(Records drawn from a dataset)
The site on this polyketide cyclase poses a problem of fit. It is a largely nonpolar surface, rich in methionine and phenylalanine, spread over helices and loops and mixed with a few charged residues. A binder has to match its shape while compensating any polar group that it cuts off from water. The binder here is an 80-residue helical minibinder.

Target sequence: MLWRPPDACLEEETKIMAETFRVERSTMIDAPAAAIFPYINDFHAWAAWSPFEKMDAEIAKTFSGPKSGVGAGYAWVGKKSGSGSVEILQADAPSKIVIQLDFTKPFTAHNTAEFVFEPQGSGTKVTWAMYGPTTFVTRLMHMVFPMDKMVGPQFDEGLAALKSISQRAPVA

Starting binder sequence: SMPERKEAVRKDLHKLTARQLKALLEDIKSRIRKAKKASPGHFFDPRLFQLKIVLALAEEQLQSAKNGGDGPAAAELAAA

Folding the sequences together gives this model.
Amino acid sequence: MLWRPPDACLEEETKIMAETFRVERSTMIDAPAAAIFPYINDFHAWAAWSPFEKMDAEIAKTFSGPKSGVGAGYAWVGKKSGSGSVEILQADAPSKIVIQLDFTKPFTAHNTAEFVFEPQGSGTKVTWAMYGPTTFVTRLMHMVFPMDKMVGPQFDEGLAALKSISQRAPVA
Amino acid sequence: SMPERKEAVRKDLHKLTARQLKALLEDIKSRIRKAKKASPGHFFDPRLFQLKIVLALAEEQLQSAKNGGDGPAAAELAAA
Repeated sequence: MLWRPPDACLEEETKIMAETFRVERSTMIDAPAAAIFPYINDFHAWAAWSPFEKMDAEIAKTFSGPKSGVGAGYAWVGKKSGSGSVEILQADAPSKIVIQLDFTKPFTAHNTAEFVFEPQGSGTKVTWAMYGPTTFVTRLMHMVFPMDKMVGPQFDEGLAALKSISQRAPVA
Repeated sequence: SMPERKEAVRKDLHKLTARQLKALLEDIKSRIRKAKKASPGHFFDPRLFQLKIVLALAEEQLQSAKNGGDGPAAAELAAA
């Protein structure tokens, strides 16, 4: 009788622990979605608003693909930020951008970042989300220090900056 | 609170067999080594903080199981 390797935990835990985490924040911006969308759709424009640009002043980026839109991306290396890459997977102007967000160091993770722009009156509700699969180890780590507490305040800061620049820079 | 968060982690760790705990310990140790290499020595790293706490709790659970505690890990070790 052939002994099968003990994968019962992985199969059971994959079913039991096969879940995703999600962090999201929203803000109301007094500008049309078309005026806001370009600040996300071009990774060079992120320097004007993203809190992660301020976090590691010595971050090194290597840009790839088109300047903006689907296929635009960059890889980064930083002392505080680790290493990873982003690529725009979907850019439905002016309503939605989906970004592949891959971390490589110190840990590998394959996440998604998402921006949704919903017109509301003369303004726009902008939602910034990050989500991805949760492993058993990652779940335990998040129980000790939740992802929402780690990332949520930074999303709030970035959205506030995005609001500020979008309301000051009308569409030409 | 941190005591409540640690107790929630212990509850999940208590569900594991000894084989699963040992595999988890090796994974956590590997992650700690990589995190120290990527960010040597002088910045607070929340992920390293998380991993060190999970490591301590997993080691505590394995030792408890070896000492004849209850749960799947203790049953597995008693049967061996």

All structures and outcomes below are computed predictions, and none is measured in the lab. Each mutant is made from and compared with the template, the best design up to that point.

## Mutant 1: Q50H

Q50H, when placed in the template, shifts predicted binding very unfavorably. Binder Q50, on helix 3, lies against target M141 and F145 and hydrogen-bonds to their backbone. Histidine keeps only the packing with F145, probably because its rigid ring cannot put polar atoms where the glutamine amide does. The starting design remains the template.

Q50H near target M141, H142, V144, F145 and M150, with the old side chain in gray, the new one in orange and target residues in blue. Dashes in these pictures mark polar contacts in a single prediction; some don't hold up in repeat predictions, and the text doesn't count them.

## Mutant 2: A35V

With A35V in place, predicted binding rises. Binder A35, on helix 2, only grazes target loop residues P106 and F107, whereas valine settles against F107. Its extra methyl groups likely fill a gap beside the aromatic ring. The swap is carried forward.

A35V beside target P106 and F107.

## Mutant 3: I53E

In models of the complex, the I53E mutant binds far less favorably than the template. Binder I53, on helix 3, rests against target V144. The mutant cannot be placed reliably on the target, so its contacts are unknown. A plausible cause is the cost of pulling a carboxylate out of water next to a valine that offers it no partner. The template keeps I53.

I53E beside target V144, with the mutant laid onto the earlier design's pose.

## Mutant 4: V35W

---

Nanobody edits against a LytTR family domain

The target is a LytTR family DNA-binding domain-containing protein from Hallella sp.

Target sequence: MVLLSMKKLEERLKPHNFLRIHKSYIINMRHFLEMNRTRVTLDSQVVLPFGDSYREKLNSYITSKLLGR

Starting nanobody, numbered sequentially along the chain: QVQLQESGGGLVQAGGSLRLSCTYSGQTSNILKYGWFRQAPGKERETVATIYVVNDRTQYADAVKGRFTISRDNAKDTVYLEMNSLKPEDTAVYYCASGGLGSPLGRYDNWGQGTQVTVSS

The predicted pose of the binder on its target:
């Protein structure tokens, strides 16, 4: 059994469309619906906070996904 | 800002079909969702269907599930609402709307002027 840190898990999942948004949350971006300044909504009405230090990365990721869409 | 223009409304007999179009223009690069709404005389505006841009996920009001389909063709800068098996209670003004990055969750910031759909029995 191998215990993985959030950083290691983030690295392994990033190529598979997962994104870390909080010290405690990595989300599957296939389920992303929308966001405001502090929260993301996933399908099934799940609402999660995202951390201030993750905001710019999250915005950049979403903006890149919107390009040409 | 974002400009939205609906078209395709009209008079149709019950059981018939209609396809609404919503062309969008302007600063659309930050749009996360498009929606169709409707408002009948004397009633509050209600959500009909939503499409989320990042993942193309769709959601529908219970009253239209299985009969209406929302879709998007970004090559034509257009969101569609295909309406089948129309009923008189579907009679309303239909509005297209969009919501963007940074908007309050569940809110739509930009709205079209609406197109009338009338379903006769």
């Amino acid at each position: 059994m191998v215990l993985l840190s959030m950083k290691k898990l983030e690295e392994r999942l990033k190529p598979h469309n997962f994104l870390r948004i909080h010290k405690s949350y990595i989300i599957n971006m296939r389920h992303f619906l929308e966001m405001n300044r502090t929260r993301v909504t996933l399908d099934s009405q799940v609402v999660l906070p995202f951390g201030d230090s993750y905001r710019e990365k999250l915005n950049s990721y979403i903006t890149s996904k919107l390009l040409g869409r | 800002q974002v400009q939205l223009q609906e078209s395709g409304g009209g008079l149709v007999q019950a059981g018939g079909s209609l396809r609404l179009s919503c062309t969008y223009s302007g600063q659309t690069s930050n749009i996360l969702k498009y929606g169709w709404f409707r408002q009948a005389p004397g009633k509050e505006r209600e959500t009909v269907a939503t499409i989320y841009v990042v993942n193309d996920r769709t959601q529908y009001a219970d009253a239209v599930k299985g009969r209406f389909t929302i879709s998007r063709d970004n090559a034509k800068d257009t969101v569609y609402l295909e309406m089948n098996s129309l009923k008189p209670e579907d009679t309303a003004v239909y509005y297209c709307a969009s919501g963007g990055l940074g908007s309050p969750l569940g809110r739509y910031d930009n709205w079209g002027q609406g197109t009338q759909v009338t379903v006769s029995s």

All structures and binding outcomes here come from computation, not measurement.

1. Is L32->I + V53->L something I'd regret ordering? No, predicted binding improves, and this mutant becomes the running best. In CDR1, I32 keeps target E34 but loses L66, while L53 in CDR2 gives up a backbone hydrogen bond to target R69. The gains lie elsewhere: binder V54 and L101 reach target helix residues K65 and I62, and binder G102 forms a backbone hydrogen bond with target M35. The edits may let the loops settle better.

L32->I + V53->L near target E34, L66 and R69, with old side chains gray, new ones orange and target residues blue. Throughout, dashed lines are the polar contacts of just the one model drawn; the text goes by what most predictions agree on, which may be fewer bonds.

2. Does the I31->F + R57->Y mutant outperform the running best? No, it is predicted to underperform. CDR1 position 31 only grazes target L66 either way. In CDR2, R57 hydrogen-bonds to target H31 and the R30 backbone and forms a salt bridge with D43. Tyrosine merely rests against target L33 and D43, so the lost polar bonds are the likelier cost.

...

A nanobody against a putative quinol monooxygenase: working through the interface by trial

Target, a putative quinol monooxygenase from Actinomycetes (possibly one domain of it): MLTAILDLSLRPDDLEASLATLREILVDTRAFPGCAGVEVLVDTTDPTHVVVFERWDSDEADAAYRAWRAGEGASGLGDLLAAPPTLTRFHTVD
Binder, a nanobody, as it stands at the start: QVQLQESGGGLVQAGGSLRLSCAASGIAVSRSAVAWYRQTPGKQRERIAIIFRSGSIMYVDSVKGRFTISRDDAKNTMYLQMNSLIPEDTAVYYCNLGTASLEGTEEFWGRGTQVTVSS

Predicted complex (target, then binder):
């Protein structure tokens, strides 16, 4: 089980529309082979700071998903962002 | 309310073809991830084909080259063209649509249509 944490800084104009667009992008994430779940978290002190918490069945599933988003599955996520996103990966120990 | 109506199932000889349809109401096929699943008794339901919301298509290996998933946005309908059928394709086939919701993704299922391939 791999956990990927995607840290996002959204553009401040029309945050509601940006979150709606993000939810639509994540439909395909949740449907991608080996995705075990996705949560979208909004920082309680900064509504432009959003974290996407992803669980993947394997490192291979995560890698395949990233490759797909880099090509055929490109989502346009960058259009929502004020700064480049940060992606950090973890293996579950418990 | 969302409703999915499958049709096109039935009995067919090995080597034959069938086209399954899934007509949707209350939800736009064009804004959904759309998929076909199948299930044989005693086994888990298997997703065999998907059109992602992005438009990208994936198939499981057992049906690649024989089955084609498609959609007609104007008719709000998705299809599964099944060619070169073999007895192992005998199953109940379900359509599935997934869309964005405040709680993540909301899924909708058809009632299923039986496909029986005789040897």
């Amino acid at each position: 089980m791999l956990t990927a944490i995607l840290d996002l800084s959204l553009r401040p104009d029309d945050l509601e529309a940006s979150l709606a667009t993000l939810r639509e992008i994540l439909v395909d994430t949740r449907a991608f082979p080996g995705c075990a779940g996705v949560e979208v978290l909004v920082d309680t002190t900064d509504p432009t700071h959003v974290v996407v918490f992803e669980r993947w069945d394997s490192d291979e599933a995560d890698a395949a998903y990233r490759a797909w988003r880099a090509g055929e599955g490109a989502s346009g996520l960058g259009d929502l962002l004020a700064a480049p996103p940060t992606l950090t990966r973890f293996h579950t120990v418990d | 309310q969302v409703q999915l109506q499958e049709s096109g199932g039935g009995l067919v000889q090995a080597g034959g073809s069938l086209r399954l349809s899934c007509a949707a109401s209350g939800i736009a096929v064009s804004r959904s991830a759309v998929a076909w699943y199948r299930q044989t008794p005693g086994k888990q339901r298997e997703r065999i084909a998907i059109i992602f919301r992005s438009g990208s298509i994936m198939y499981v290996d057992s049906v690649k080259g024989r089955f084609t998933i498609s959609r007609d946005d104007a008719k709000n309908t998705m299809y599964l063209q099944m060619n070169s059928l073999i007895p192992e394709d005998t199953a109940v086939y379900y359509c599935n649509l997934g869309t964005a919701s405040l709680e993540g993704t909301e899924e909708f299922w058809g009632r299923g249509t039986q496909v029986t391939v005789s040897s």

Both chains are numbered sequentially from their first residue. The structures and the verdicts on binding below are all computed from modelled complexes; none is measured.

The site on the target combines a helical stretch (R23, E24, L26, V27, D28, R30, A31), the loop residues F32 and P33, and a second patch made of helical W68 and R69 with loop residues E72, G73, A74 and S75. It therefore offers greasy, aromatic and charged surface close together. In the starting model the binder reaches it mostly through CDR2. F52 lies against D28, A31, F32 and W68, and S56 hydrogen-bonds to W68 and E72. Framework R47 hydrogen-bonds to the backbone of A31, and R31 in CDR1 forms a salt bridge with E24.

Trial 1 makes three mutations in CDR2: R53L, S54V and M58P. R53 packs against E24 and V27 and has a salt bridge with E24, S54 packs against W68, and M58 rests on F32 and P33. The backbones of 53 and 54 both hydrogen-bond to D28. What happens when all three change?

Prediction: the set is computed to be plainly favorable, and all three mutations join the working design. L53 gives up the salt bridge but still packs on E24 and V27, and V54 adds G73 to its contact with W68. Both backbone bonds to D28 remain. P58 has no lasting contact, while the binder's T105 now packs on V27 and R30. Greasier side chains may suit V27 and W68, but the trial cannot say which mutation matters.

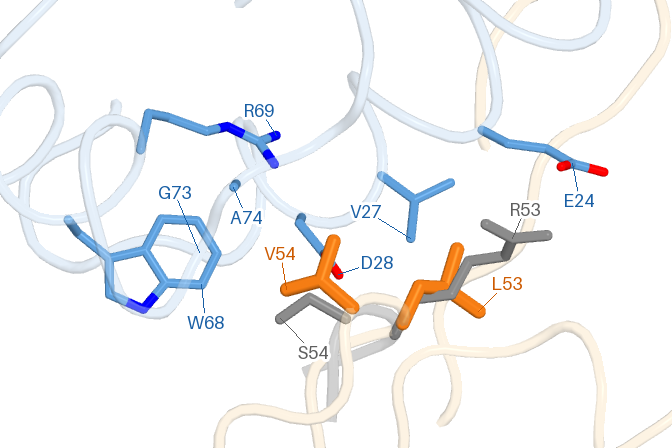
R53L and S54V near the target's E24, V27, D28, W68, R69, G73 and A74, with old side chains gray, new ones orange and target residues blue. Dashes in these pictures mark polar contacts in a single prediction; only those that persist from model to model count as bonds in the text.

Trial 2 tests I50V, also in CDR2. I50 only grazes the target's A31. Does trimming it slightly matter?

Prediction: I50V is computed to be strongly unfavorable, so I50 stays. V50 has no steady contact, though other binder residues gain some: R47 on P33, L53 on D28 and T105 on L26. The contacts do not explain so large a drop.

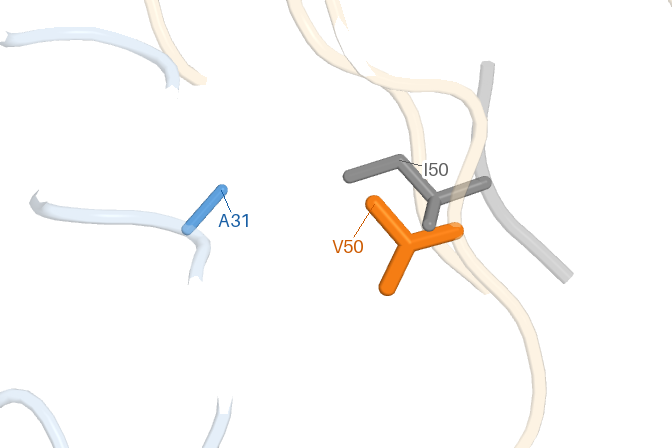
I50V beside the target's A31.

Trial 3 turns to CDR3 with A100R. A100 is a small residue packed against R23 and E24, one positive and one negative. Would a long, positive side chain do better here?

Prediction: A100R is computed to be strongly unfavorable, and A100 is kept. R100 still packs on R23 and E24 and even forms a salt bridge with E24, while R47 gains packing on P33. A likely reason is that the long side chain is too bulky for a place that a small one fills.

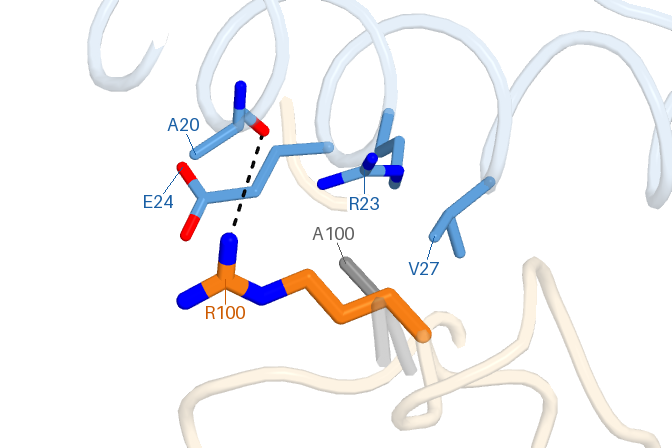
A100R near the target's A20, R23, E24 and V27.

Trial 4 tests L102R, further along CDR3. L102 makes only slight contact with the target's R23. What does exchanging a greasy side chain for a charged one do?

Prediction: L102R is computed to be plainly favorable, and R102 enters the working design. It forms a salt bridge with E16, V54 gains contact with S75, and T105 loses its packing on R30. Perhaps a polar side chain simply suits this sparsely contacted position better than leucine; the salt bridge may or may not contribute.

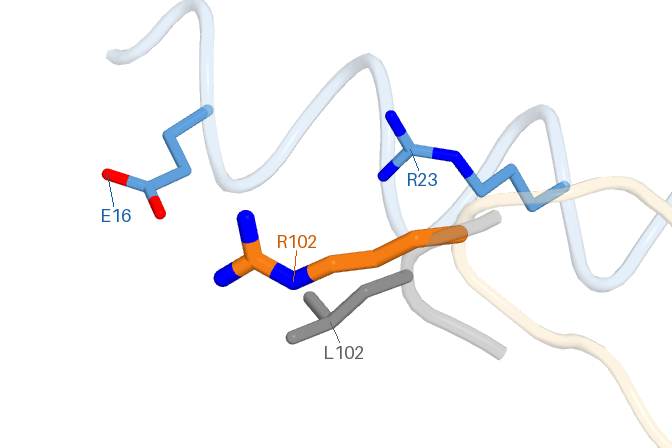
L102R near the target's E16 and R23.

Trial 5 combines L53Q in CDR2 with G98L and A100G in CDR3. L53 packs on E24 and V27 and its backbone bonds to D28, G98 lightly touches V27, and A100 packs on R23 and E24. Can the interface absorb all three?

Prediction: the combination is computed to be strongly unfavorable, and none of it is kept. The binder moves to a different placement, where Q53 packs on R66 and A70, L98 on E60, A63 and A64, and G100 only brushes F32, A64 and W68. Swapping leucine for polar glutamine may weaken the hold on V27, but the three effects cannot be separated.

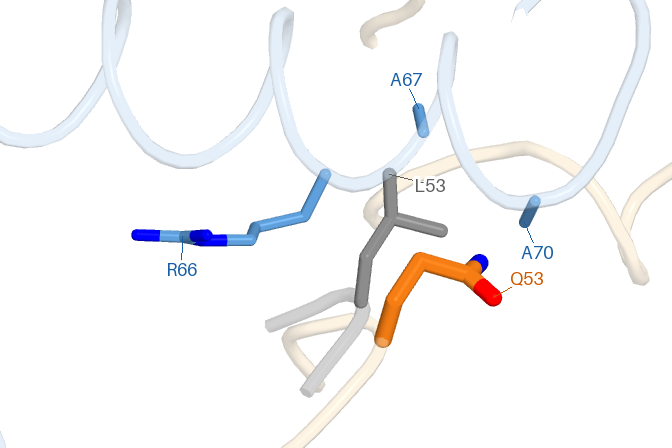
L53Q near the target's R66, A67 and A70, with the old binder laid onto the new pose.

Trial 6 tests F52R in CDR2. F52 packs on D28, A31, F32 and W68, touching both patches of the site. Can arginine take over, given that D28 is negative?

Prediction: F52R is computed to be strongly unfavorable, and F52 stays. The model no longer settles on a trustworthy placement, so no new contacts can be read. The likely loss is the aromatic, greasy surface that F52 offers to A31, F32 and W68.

• Your goal: Above this instruction are the records; retype exactly the lines from the one containing "A nanobody against" up to and including the one containing "Predicted complex (target, then".

• Result of the task:
A nanobody against a putative quinol monooxygenase: working through the interface by trial

Target, a putative quinol monooxygenase from Actinomycetes (possibly one domain of it): MLTAILDLSLRPDDLEASLATLREILVDTRAFPGCAGVEVLVDTTDPTHVVVFERWDSDEADAAYRAWRAGEGASGLGDLLAAPPTLTRFHTVD
Binder, a nanobody, as it stands at the start: QVQLQESGGGLVQAGGSLRLSCAASGIAVSRSAVAWYRQTPGKQRERIAIIFRSGSIMYVDSVKGRFTISRDDAKNTMYLQMNSLIPEDTAVYYCNLGTASLEGTEEFWGRGTQVTVSS

Predicted complex (target, then binder):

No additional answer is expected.